The giver can be too frugal at times, usually with his or her own family. I think of Warren Buffet, a natural giver if there ever was one. He is one of the wealthiest men in the world and he and his wife live in a very modest home. If she is on board with it, that’s great. If not, I wouldn’t blame her if she wanted more control over where she lives and how she spends money.
The core wound of the giver is that they only feel legitimate if they are needed by others. It is easy for a giver to pour his or her identity into what they are able to do for others. This, like all core lies, separates them from understanding their worth apart from…well, their worth. Their intrinsic value to God doesn’t lie in performance or how much they have taken care of others. Their intrinsic value to God rests in who they are in Him, and to Him. Like all of us, it is about who God is, not what we are able to accomplish.
Because they often find their identity in how they provide for others, sometimes their relationships lack intimacy. Having to be the strong one, the nurturer, can lead to never letting others close. A mature giver will always have a couple people in whom they can confide. In fact, a mature giver recognizes that they have needs. Sometimes they can skate over this fact!
But because of this tendency towards reserve, givers can be pretty hard on themselves while giving others guilty of far worse a free pass. Don’t think the giver is naïve, however. While he or she can network like nobody’s business, they can usually spot manipulation pretty quick. After all, they are great businessmen and women. You don’t succeed in business if you are a shmuck.

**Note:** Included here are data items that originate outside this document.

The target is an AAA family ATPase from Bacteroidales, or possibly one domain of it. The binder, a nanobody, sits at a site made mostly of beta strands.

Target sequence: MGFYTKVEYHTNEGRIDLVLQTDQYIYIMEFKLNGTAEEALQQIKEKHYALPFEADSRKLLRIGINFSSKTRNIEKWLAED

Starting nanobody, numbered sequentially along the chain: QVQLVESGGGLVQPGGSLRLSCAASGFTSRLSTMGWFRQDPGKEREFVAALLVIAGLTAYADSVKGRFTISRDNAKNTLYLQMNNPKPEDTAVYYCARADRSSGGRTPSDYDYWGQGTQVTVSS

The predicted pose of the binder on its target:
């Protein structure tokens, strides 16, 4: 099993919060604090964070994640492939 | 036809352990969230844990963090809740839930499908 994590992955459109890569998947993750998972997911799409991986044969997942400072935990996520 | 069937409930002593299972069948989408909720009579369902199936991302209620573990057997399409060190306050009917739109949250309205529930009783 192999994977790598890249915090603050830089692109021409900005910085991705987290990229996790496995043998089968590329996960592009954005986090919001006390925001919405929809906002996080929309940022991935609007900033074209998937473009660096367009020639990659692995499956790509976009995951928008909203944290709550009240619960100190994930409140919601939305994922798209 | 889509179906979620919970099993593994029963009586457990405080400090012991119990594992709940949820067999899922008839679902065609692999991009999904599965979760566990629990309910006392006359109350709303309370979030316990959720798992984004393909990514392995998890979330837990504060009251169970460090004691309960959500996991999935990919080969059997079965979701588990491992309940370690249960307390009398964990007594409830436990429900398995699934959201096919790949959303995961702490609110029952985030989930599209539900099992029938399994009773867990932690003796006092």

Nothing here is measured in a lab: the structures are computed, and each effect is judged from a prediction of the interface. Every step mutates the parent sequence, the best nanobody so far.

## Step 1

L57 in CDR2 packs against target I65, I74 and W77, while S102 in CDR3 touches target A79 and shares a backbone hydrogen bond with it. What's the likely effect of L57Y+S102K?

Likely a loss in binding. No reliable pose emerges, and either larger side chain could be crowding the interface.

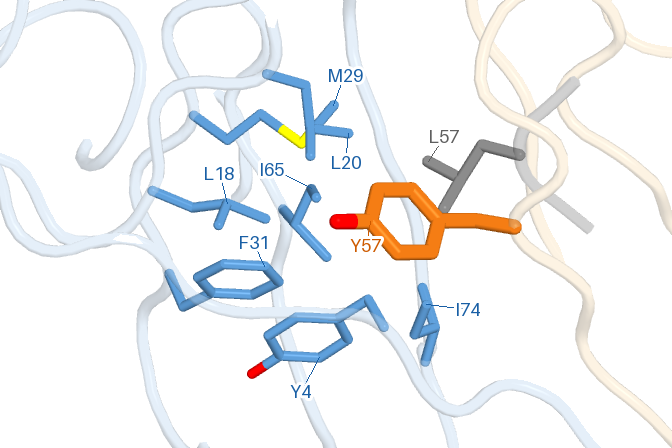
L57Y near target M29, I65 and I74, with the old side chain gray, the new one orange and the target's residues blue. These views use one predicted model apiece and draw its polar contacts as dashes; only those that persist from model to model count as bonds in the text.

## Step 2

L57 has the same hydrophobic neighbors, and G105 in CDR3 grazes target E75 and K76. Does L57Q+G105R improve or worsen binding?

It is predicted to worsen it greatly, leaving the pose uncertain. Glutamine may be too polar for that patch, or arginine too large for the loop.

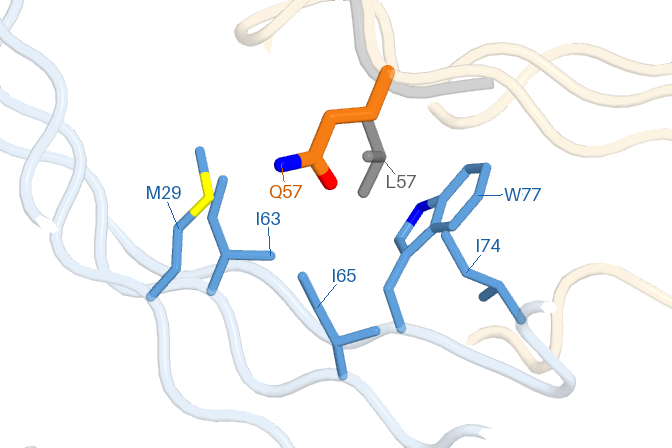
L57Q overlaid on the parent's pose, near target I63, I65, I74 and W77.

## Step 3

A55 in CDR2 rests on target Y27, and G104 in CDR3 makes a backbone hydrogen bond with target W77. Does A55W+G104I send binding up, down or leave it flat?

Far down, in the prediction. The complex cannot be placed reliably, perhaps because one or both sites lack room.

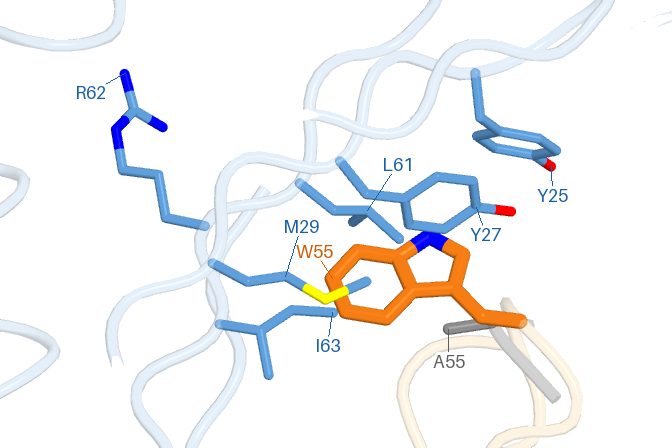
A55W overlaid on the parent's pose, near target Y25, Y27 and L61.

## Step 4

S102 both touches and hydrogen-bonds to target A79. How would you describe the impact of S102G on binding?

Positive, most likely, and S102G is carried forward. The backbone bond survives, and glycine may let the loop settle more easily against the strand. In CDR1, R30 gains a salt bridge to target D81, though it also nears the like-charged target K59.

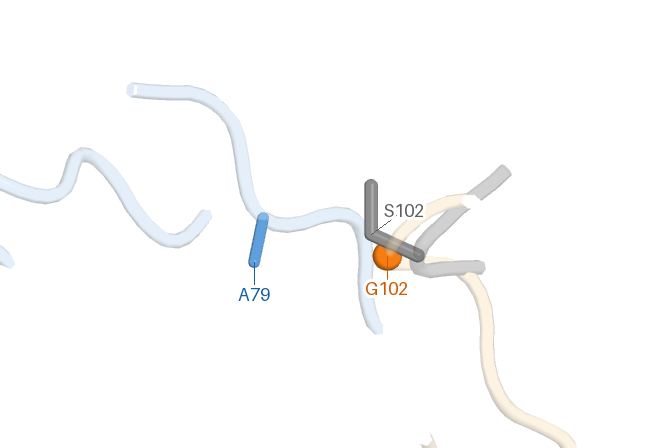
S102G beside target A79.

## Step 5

Job is a moving example of a giver. The devil took away his ability to give, essentially. His children, the future generations were torn from him. His wealth, which he had shared so freely, was gone. And his ability to even emotionally support others evaporated and he was surrounded by some pretty wretched friends.
But one of the lessons Job learns is that he is not independent. His demand for an answer from God comes from a place of misunderstanding his own purpose. He cannot understand why God would allow him to lose what he had stewarded so carefully and given of so freely. The answer, of course, has to do with that pesky core lie. Job was valuable to God, not for his behavior or his generosity but because He made Job.
While I struggle with the idea that Job’s children could so cavalierly be replaced by more children as if that solved the problem, the truth remains. Job recouped his losses quickly. And givers do. They always have some project going, something in the works. Resilient, givers pull themselves back together pretty quick.
The mature giver has a lot of power. You see their statues in small towns, men and women who poured themselves into the youth where they lived. Trusting God, they can resist the lure of indulgence and greed and take risks of faith where God calls them to. After all, they are the guardians of the next generation.